一个轿夫突然发出惊恐的喊声,嗓子都劈了,“红白撞煞啊!”
他这一声落下,象在黑夜里敲了个锣。
下一秒,一张白纸从门外飘进来,轻飘飘的,却象有钉子,啪的一声贴在他脸上,纸上一个鲜红的“囍”字,象刚写出来还带着湿气。
轿夫的身体一僵,眼神空了,双手自动抬起,像被谁拉着线,整个人倒飞出去,撞到轿杆旁边就站稳了,肩膀一沉,竟然变成了白轿的轿夫!

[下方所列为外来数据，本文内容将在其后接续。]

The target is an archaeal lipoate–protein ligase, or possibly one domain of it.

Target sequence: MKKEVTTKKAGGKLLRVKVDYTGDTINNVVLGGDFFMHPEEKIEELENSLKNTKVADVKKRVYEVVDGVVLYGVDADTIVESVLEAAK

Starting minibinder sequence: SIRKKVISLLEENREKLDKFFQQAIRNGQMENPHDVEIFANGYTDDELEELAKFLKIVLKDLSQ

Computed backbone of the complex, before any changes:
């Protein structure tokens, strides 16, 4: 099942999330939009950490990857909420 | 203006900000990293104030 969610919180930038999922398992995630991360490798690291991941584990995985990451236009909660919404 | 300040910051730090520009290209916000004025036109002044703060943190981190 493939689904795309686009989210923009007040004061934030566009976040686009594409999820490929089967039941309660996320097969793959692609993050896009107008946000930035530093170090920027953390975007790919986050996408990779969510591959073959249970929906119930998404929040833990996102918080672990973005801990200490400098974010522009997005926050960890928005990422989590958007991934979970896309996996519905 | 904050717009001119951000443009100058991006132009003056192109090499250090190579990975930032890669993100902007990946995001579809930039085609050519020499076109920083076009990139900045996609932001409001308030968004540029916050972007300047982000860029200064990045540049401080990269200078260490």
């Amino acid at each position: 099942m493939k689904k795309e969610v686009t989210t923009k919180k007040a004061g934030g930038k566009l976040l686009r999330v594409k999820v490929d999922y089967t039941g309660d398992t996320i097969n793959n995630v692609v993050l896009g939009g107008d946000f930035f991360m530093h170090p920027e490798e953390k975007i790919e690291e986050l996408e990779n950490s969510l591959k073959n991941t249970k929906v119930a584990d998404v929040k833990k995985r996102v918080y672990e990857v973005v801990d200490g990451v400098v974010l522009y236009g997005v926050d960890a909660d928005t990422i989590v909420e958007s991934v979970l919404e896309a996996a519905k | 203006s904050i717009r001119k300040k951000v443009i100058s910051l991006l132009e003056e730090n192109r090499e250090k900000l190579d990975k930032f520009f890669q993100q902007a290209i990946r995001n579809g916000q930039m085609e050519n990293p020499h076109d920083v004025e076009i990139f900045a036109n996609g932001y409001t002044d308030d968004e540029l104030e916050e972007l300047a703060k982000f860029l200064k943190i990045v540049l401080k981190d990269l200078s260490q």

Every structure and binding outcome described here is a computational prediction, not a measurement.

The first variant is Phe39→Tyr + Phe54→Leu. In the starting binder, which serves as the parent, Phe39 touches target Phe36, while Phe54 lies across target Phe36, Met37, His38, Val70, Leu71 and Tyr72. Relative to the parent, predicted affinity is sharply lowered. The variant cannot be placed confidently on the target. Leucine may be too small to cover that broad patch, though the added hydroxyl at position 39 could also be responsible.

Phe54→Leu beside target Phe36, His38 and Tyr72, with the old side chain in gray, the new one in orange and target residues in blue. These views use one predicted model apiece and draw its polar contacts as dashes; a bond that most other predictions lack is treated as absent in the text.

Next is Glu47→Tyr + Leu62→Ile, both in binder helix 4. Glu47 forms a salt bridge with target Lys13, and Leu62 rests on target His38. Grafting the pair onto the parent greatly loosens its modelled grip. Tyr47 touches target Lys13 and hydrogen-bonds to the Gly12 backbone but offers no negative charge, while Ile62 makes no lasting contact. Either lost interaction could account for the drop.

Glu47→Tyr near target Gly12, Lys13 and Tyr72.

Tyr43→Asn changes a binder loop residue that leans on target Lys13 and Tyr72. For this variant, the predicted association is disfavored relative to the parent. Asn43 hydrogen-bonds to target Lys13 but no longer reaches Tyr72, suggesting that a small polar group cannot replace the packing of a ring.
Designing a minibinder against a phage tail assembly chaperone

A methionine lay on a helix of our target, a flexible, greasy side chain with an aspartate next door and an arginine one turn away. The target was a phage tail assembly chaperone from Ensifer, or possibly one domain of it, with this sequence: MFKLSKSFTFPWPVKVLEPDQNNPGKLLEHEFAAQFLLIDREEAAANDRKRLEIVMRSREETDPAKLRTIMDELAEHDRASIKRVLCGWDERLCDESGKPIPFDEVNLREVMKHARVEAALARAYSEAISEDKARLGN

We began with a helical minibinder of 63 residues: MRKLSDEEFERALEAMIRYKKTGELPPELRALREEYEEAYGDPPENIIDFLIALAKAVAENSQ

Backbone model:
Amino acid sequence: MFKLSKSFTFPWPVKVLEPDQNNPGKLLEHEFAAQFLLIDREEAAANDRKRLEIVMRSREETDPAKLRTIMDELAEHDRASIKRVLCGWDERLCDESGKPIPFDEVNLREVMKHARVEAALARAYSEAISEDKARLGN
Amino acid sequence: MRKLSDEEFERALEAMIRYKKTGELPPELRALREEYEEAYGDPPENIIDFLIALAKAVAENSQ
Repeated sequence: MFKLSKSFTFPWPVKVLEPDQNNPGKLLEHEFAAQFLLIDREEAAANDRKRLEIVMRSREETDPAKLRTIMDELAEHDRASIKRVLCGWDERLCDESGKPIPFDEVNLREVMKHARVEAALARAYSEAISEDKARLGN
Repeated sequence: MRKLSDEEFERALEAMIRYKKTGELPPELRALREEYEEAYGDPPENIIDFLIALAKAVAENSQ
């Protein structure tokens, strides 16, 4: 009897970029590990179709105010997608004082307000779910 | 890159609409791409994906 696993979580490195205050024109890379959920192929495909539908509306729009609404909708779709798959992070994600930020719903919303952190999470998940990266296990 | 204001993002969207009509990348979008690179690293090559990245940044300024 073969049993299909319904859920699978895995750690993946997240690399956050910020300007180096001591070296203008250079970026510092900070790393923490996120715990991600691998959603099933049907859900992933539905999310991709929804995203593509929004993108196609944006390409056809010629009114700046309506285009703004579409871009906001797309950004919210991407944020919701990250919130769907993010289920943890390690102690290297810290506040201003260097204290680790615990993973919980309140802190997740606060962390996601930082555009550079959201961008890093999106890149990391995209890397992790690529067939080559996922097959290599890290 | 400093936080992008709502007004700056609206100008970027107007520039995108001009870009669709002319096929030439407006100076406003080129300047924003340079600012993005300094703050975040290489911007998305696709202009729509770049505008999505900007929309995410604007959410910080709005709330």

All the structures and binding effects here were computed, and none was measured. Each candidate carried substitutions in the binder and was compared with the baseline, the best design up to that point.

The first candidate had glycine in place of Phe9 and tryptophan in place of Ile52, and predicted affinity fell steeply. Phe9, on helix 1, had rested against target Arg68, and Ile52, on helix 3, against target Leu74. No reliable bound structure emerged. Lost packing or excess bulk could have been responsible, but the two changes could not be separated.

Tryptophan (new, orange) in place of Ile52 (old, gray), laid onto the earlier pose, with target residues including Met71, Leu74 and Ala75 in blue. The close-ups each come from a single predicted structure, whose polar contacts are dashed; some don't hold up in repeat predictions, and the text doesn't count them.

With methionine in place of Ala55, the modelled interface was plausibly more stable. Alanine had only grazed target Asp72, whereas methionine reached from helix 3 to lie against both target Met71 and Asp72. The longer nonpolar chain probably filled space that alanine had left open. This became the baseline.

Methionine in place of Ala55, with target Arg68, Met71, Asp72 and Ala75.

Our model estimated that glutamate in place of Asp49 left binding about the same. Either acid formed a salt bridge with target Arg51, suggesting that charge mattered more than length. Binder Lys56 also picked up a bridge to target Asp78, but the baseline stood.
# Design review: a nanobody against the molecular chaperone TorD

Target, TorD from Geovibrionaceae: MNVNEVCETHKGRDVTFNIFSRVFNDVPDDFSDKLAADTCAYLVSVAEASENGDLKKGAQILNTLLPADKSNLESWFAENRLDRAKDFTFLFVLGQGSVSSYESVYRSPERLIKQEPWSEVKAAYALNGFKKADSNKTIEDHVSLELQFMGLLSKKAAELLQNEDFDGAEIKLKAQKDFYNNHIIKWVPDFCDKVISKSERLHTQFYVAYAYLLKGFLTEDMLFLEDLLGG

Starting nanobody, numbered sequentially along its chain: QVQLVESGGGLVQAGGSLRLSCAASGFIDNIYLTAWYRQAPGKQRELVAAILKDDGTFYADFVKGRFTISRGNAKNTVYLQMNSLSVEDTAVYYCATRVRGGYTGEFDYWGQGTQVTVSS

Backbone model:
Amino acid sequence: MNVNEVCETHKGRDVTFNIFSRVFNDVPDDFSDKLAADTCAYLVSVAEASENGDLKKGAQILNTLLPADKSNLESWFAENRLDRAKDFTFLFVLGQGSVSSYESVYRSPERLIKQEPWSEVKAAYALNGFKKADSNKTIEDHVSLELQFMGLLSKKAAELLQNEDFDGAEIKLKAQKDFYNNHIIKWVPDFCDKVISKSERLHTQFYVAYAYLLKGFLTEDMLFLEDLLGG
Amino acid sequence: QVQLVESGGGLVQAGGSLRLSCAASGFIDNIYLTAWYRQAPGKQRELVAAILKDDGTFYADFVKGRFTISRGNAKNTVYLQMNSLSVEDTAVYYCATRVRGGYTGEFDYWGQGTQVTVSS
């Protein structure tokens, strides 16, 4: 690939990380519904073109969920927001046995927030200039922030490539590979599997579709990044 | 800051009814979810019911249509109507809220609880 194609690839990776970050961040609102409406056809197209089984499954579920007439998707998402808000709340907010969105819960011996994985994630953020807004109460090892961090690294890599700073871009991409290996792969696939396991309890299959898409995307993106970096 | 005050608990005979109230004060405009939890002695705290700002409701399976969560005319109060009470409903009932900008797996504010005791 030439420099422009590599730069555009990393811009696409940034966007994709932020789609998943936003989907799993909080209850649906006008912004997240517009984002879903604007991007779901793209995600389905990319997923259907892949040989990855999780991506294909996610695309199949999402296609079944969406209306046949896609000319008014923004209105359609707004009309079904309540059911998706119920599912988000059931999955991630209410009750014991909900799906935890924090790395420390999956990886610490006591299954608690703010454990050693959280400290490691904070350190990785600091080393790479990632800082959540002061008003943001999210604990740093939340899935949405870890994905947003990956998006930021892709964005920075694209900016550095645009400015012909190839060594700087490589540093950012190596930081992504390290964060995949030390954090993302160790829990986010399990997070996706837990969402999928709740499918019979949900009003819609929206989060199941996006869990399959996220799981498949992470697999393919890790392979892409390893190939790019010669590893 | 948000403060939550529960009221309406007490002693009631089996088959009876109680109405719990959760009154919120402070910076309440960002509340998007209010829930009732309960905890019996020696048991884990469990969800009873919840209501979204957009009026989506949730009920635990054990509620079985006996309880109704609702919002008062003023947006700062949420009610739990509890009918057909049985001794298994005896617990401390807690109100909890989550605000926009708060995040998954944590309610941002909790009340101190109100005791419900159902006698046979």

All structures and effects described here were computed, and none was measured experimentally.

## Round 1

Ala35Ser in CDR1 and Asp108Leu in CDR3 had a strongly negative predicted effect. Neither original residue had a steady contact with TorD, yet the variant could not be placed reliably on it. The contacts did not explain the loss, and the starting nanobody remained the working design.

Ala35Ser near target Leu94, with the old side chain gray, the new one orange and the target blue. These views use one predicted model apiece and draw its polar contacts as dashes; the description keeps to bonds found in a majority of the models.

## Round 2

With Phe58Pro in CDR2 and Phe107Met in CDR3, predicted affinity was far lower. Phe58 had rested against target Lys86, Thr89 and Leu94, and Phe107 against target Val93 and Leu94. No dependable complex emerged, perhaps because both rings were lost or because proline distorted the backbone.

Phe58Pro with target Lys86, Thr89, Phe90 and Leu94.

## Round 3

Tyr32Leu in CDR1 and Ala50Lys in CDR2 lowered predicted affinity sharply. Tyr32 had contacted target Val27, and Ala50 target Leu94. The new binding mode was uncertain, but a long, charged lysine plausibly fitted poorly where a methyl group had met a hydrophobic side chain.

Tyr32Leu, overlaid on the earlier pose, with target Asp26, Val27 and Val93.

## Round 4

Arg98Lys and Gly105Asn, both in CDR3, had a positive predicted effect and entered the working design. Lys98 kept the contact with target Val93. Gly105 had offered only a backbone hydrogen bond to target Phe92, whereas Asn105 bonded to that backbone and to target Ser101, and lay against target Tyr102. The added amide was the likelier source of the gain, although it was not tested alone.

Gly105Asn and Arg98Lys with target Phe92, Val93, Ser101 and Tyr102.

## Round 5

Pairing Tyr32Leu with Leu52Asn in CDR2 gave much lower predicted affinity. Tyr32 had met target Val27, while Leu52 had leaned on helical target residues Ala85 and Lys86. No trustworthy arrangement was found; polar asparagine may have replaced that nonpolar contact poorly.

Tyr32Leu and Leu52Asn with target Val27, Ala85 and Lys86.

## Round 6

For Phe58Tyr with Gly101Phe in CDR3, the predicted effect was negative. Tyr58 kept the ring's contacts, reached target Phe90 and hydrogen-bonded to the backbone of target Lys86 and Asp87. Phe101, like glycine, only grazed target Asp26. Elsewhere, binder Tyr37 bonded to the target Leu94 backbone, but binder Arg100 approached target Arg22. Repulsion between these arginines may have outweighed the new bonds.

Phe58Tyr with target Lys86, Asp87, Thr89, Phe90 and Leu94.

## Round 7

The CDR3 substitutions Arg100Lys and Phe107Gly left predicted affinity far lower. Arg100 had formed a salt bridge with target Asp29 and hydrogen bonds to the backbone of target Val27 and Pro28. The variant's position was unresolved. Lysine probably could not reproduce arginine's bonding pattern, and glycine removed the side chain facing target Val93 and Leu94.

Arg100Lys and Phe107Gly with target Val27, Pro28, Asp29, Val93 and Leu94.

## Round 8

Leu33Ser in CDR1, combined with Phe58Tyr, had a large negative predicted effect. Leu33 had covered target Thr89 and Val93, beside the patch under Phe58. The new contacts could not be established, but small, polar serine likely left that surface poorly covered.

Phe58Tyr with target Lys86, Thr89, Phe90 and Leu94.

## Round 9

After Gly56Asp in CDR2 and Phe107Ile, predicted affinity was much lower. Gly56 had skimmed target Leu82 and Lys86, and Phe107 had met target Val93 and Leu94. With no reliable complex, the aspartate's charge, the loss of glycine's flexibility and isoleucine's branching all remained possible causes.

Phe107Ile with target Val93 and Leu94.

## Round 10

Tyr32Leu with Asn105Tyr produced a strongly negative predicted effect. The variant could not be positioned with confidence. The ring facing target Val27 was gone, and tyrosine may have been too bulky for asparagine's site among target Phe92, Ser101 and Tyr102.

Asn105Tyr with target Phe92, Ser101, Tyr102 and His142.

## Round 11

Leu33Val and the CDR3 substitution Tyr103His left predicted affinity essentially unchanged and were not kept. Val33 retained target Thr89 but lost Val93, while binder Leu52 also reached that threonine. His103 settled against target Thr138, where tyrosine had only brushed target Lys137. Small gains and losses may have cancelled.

他不叫了,也不挣扎了,只剩一个木纳的表情,跟那群纸扎人站成一排。
礼堂门口瞬间炸了!
“鬼啊!真的有鬼!”有人尖叫,声音冲得很高,马上又哑了,像被人掐住了喉咙。
“不干了!我他妈死也不干了,谁爱干谁干!”
其馀几名红轿轿夫丢下轿杆就跑,鞋底在红布上刮出刺耳的摩擦声。
红轿子被扔在原地,轿身晃了两下,险些翻倒。
周管家像被点燃的炮仗一样冲上去,抬手就要抓人,嘴里骂得更脏。
“我草!一个个都活腻了是吧!鬼又咋了,鬼有什么可怕的,咱们老太爷还是活了几百年的僵尸呢,给我回来抬——“
然而话还没说完,他的声音便卡在了喉咙里。
只见一张白纸不知从哪飘来,啪地贴在他脸上,红“囍”字正正压在鼻梁上,象是一枚印章。